C’est une valse effrénée de passeports qui agite l’Union européenne, depuis le Brexit, il y a six mois. Dans toute l’Europe, y compris en Belgique, les bureaux consulaires et ministères des affaires étrangères sont pris d’assaut par des citoyens britanniques souhaitant changer de nationalité, ou en obtenir une double. La quête d’un sésame belge amène ainsi une royale nonagénaire, parente du Roi Philippe, au Café Geyser : un récit à base de réalité, de fiction, de dérision et d’observation.

Lorsqu’il occupait sa maison de la rue des Batailles, à Chaillot, Balzac ne roulait pas sur l’or. Pour maintenir son train de vie ardent, tout en échappant à ses créanciers, il eut l’idée détonnante de devenir une femme. Ainsi, c’est sous l’alias de la « Veuve Durand » qu’il s’épuisa en correspondances avec ses huissiers, disputant au Balzac masculin son bureau et rêvant, de temps à autre, à des choses belles, noires, rouges et dorées. Un drapeau belge ? En tout état de cause, on ne le répétera jamais assez : les hommes, même bien éduqués, même bien charpentés, ne sont jamais ce qu’ils prétendent être. Le muscle ne fait pas le moine. La nationalité non plus.

Ainsi, les flegmatiques et si polis John, Meredith et autres Billy, nés en terre britannique, sous le fanion européen, sont devenus, depuis le 23 juin dernier, aussi retors qu’un club de comptables acharnés. (1) Depuis le laid petit triomphe du Brexit, les Anglais font fi de la bienséance que leur sang leur impose : dorénavant, c’est toutes dents dehors qu’ils se démènent pour qu’on leur troque leur empire contre un passeport à la couverture bordeaux, si sombre et émouvante, faut bien le dire. (2)

Mais quoi ? Les documents d’identité ? La politique ? La guerre même ? Le soleil s’endort dessus et les flocons les recouvrent à l’hiver. Et là, tiens, justement, Noël approche. Par petites bourrasques glacées. Les jardins publics sont presque vides. Partout, en Belgique, flotte un parfum de menthe verte, de chocolat noir et d’amertume. Le soir bruxellois ramène l’homme et la femme anglais à leur orphelinat administratif. Et la pluie se met à tomber.

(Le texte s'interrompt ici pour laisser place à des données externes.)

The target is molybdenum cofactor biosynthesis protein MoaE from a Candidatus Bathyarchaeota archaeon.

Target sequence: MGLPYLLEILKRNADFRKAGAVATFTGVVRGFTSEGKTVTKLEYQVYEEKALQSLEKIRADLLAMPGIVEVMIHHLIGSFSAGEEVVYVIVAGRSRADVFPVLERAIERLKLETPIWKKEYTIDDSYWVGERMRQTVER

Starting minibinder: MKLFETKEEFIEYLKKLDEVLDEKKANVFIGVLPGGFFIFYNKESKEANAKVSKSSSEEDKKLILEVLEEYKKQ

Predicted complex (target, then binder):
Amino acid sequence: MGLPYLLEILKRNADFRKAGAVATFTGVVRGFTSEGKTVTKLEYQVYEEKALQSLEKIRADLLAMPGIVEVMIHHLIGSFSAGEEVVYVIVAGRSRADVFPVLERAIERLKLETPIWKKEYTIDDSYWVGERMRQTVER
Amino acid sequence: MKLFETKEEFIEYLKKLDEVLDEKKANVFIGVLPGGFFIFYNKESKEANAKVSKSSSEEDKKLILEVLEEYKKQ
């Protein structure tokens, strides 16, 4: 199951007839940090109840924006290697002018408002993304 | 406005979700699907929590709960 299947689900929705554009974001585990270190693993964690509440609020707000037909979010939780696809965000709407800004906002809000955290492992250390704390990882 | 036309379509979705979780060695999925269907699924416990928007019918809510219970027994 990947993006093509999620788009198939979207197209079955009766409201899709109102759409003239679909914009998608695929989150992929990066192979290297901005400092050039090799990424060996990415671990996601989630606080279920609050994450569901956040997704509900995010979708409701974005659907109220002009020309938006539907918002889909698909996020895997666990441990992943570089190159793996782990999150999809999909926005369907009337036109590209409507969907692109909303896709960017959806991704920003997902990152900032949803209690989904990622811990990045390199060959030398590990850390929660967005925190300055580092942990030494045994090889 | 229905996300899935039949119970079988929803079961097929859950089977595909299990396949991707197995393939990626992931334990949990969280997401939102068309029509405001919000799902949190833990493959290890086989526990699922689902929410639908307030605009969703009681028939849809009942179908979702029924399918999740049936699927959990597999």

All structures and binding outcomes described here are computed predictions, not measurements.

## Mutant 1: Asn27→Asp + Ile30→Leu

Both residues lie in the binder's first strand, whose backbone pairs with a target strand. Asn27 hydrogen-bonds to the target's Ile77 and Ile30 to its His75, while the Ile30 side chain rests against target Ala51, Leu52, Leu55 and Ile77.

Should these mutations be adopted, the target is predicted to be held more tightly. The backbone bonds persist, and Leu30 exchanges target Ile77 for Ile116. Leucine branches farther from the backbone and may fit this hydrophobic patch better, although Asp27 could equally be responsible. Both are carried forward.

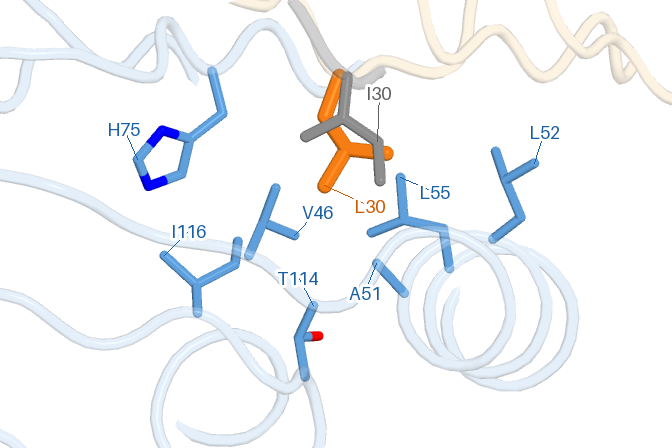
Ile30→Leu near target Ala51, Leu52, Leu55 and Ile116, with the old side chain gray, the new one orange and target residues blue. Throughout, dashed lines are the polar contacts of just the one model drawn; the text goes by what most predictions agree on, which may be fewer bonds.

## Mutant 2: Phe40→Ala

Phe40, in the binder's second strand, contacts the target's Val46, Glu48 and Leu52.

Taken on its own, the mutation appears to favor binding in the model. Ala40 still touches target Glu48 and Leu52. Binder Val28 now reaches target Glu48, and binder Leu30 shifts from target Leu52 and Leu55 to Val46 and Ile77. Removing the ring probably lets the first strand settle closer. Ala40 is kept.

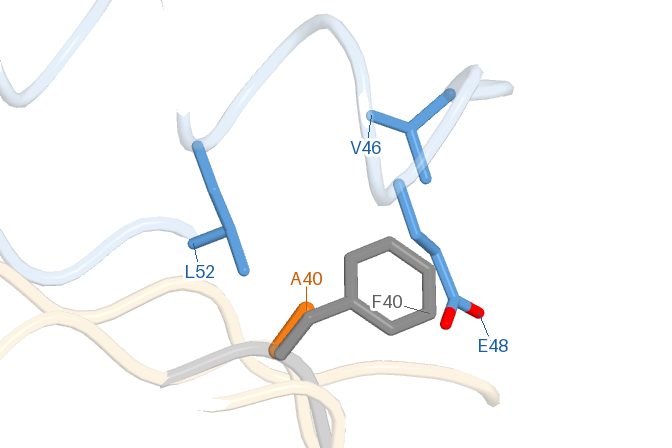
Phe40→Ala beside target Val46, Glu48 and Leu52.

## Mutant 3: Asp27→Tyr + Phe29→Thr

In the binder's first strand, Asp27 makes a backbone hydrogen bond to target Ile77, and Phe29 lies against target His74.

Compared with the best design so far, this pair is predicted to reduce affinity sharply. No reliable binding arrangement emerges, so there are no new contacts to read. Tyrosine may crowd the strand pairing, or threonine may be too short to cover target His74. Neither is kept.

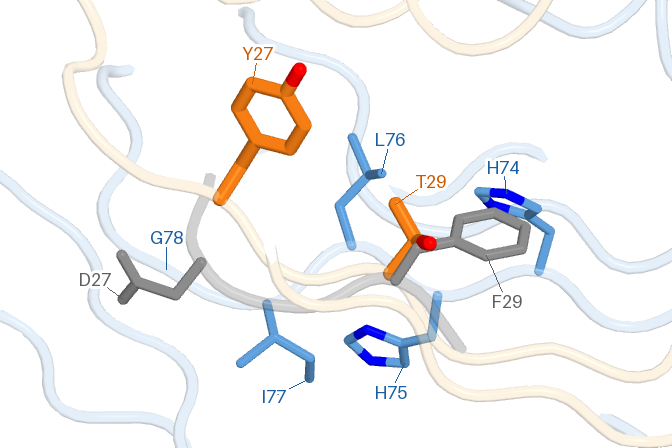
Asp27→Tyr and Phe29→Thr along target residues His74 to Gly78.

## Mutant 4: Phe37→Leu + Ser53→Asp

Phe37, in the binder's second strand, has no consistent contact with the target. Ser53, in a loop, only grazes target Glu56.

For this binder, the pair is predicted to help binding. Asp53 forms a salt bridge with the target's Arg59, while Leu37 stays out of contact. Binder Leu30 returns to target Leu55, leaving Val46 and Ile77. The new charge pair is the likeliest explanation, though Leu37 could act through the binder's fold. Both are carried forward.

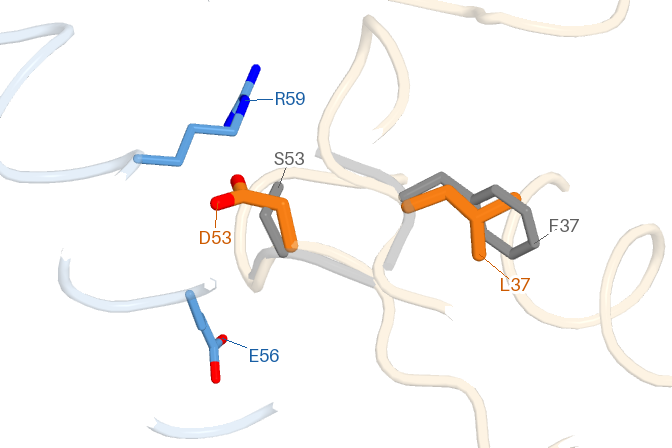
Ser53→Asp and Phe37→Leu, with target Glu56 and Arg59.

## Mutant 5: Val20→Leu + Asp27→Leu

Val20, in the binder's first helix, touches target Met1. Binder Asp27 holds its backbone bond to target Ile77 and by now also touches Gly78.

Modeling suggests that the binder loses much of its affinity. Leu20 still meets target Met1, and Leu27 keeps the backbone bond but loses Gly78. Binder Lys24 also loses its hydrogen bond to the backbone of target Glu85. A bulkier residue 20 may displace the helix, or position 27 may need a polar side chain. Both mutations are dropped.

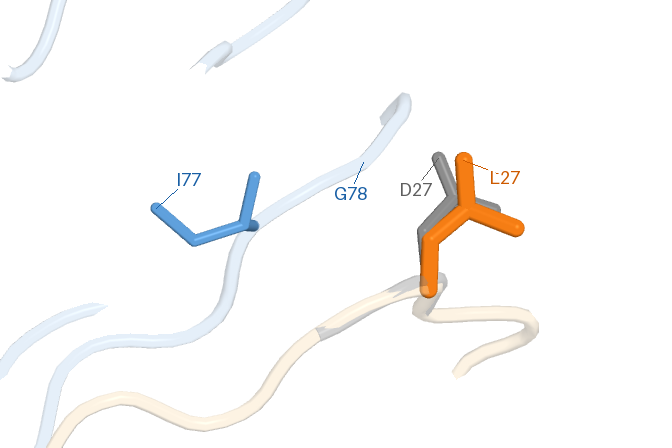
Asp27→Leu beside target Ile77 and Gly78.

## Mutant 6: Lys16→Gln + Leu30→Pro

En revenant, trempée, du Bureaux d’Accueil pour Primo-Arrivants, Elisabeth avait longuement cherché un café pour s’y réfugier. Elle avait fini par choisir un thé, chaud, dopé d’une pointe de whisky écossais. Depuis des mois, elle se faisait un sang d’encre pour son avenir, ce qui n’est guère recommandé pour une dame de son âge. Elle avait bien pensé transférer ses avoirs dans une banque belge. Mais comme elle n’éprouvait qu’une affection limitée pour les foudres du fisc, elle avait renoncé, préférant prendre une coûteuse couverture sur ses actions britanniques. (3) Son moral était au plus bas : même les ronronnements apaisants de son lointain parent, le Roi Philippe, avaient été totalement superflus, car résolument dénués de romantisme : le mariage royal blanc, ce ne serait pas pour cette fois-ci.

Assise à la table N°2 du Café Geyser, au coeur de Bruxelles, Elisabeth se dit qu’il n’y avait vraiment qu’un seul espoir : l’Europe. Et qu’une seule menace : la même. Alors qu’elle relisait le paragraphe 2 de l’article 19 du Code de la nationalité belge, la royale nonagénaire se demandait quels « mérites à la Nation » elle allait bien pouvoir mettre en avant, pour obtenir gain de cause devant la Chambre des représentants. (4)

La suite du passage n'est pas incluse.